- [Work required]: Write out all the material verbatim, line by line.

- [Data for this exercise]:
══════════════════════════════
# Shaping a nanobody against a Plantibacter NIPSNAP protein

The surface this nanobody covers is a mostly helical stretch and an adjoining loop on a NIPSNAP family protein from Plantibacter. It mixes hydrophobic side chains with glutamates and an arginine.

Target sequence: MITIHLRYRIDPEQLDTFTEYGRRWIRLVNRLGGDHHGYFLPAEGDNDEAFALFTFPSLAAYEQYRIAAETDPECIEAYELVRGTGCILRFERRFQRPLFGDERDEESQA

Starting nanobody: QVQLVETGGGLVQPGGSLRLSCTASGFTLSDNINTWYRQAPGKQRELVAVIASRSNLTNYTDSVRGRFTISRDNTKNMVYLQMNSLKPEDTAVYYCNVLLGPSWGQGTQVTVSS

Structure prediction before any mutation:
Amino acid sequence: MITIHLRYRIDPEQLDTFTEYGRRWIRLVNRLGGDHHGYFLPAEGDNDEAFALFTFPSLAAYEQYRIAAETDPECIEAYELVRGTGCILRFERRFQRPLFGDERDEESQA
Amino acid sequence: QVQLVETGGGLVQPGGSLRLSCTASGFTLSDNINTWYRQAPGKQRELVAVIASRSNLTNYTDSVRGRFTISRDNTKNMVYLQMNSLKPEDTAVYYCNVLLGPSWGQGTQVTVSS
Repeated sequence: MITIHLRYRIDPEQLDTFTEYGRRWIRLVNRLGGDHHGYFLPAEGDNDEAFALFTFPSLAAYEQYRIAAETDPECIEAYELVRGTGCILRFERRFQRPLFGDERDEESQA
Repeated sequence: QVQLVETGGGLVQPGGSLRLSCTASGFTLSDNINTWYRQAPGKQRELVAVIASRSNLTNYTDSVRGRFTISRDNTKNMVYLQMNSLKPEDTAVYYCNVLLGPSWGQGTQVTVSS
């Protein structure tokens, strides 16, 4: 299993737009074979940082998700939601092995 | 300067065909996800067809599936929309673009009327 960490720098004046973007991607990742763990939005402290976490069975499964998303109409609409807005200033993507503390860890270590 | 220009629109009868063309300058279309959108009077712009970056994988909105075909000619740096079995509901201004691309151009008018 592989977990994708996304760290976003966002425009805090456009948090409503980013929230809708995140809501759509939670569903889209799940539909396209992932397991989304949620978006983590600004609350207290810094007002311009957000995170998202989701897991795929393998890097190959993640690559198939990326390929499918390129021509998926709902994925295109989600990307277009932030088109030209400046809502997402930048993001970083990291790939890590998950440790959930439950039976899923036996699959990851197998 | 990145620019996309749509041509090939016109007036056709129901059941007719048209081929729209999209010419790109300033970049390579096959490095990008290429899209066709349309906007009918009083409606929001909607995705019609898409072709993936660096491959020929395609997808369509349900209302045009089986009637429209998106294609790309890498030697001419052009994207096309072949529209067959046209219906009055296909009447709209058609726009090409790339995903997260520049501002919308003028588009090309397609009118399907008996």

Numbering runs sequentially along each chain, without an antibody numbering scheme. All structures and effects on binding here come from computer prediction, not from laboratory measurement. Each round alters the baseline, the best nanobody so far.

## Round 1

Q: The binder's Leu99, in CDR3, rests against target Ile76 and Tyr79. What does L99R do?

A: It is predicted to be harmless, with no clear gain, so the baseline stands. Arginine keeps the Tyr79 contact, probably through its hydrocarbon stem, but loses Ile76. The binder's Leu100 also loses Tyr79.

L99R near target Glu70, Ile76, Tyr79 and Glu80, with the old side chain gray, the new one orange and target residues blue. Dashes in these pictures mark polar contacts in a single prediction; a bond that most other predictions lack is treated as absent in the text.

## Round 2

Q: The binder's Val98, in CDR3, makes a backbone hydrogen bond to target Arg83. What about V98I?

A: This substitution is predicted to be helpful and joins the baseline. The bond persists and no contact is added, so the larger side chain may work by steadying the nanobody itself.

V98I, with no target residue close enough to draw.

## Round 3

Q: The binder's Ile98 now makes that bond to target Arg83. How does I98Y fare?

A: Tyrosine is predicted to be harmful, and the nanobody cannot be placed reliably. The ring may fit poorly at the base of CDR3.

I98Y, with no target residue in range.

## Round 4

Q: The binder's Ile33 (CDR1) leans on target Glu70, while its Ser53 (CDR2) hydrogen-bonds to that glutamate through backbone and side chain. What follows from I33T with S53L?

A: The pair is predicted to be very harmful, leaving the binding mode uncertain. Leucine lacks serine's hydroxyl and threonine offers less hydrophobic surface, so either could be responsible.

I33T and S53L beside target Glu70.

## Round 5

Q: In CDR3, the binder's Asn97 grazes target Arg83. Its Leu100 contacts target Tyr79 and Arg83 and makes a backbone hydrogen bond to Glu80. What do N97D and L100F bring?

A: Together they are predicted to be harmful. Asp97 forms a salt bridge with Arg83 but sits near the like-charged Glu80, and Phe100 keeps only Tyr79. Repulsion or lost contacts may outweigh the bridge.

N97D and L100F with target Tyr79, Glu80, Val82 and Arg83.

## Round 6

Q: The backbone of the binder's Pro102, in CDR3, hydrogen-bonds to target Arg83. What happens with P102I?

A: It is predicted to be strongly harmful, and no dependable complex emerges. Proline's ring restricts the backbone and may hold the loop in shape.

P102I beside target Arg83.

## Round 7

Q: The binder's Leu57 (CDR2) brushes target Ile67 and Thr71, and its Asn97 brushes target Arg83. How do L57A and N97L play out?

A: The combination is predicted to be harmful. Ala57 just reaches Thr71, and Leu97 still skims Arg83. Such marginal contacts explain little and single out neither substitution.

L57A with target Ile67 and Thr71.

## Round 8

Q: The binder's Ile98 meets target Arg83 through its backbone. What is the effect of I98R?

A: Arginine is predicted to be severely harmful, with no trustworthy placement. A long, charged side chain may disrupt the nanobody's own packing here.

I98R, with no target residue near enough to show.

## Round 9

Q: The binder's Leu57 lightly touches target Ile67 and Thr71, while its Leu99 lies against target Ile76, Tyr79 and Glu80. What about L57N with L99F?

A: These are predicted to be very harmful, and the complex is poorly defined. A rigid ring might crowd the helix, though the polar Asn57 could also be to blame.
══════════════════════════════
- [Exercise solution]:
# Shaping a nanobody against a Plantibacter NIPSNAP protein

The surface this nanobody covers is a mostly helical stretch and an adjoining loop on a NIPSNAP family protein from Plantibacter. It mixes hydrophobic side chains with glutamates and an arginine.

Target sequence: MITIHLRYRIDPEQLDTFTEYGRRWIRLVNRLGGDHHGYFLPAEGDNDEAFALFTFPSLAAYEQYRIAAETDPECIEAYELVRGTGCILRFERRFQRPLFGDERDEESQA

Starting nanobody: QVQLVETGGGLVQPGGSLRLSCTASGFTLSDNINTWYRQAPGKQRELVAVIASRSNLTNYTDSVRGRFTISRDNTKNMVYLQMNSLKPEDTAVYYCNVLLGPSWGQGTQVTVSS

Structure prediction before any mutation:
Amino acid sequence: MITIHLRYRIDPEQLDTFTEYGRRWIRLVNRLGGDHHGYFLPAEGDNDEAFALFTFPSLAAYEQYRIAAETDPECIEAYELVRGTGCILRFERRFQRPLFGDERDEESQA
Amino acid sequence: QVQLVETGGGLVQPGGSLRLSCTASGFTLSDNINTWYRQAPGKQRELVAVIASRSNLTNYTDSVRGRFTISRDNTKNMVYLQMNSLKPEDTAVYYCNVLLGPSWGQGTQVTVSS
Repeated sequence: MITIHLRYRIDPEQLDTFTEYGRRWIRLVNRLGGDHHGYFLPAEGDNDEAFALFTFPSLAAYEQYRIAAETDPECIEAYELVRGTGCILRFERRFQRPLFGDERDEESQA
Repeated sequence: QVQLVETGGGLVQPGGSLRLSCTASGFTLSDNINTWYRQAPGKQRELVAVIASRSNLTNYTDSVRGRFTISRDNTKNMVYLQMNSLKPEDTAVYYCNVLLGPSWGQGTQVTVSS
């Protein structure tokens, strides 16, 4: 299993737009074979940082998700939601092995 | 300067065909996800067809599936929309673009009327 960490720098004046973007991607990742763990939005402290976490069975499964998303109409609409807005200033993507503390860890270590 | 220009629109009868063309300058279309959108009077712009970056994988909105075909000619740096079995509901201004691309151009008018 592989977990994708996304760290976003966002425009805090456009948090409503980013929230809708995140809501759509939670569903889209799940539909396209992932397991989304949620978006983590600004609350207290810094007002311009957000995170998202989701897991795929393998890097190959993640690559198939990326390929499918390129021509998926709902994925295109989600990307277009932030088109030209400046809502997402930048993001970083990291790939890590998950440790959930439950039976899923036996699959990851197998 | 990145620019996309749509041509090939016109007036056709129901059941007719048209081929729209999209010419790109300033970049390579096959490095990008290429899209066709349309906007009918009083409606929001909607995705019609898409072709993936660096491959020929395609997808369509349900209302045009089986009637429209998106294609790309890498030697001419052009994207096309072949529209067959046209219906009055296909009447709209058609726009090409790339995903997260520049501002919308003028588009090309397609009118399907008996």

Numbering runs sequentially along each chain, without an antibody numbering scheme. All structures and effects on binding here come from computer prediction, not from laboratory measurement. Each round alters the baseline, the best nanobody so far.

## Round 1

Q: The binder's Leu99, in CDR3, rests against target Ile76 and Tyr79. What does L99R do?

A: It is predicted to be harmless, with no clear gain, so the baseline stands. Arginine keeps the Tyr79 contact, probably through its hydrocarbon stem, but loses Ile76. The binder's Leu100 also loses Tyr79.

L99R near target Glu70, Ile76, Tyr79 and Glu80, with the old side chain gray, the new one orange and target residues blue. Dashes in these pictures mark polar contacts in a single prediction; a bond that most other predictions lack is treated as absent in the text.

## Round 2

Q: The binder's Val98, in CDR3, makes a backbone hydrogen bond to target Arg83. What about V98I?

A: This substitution is predicted to be helpful and joins the baseline. The bond persists and no contact is added, so the larger side chain may work by steadying the nanobody itself.

V98I, with no target residue close enough to draw.

## Round 3

Q: The binder's Ile98 now makes that bond to target Arg83. How does I98Y fare?

A: Tyrosine is predicted to be harmful, and the nanobody cannot be placed reliably. The ring may fit poorly at the base of CDR3.

I98Y, with no target residue in range.

## Round 4

Q: The binder's Ile33 (CDR1) leans on target Glu70, while its Ser53 (CDR2) hydrogen-bonds to that glutamate through backbone and side chain. What follows from I33T with S53L?

A: The pair is predicted to be very harmful, leaving the binding mode uncertain. Leucine lacks serine's hydroxyl and threonine offers less hydrophobic surface, so either could be responsible.

I33T and S53L beside target Glu70.

## Round 5

Q: In CDR3, the binder's Asn97 grazes target Arg83. Its Leu100 contacts target Tyr79 and Arg83 and makes a backbone hydrogen bond to Glu80. What do N97D and L100F bring?

A: Together they are predicted to be harmful. Asp97 forms a salt bridge with Arg83 but sits near the like-charged Glu80, and Phe100 keeps only Tyr79. Repulsion or lost contacts may outweigh the bridge.

N97D and L100F with target Tyr79, Glu80, Val82 and Arg83.

## Round 6

Q: The backbone of the binder's Pro102, in CDR3, hydrogen-bonds to target Arg83. What happens with P102I?

A: It is predicted to be strongly harmful, and no dependable complex emerges. Proline's ring restricts the backbone and may hold the loop in shape.

P102I beside target Arg83.

## Round 7

Q: The binder's Leu57 (CDR2) brushes target Ile67 and Thr71, and its Asn97 brushes target Arg83. How do L57A and N97L play out?

A: The combination is predicted to be harmful. Ala57 just reaches Thr71, and Leu97 still skims Arg83. Such marginal contacts explain little and single out neither substitution.

L57A with target Ile67 and Thr71.

## Round 8

Q: The binder's Ile98 meets target Arg83 through its backbone. What is the effect of I98R?

A: Arginine is predicted to be severely harmful, with no trustworthy placement. A long, charged side chain may disrupt the nanobody's own packing here.

I98R, with no target residue near enough to show.

## Round 9

Q: The binder's Leu57 lightly touches target Ile67 and Thr71, while its Leu99 lies against target Ile76, Tyr79 and Glu80. What about L57N with L99F?

A: These are predicted to be very harmful, and the complex is poorly defined. A rigid ring might crowd the helix, though the polar Asn57 could also be to blame.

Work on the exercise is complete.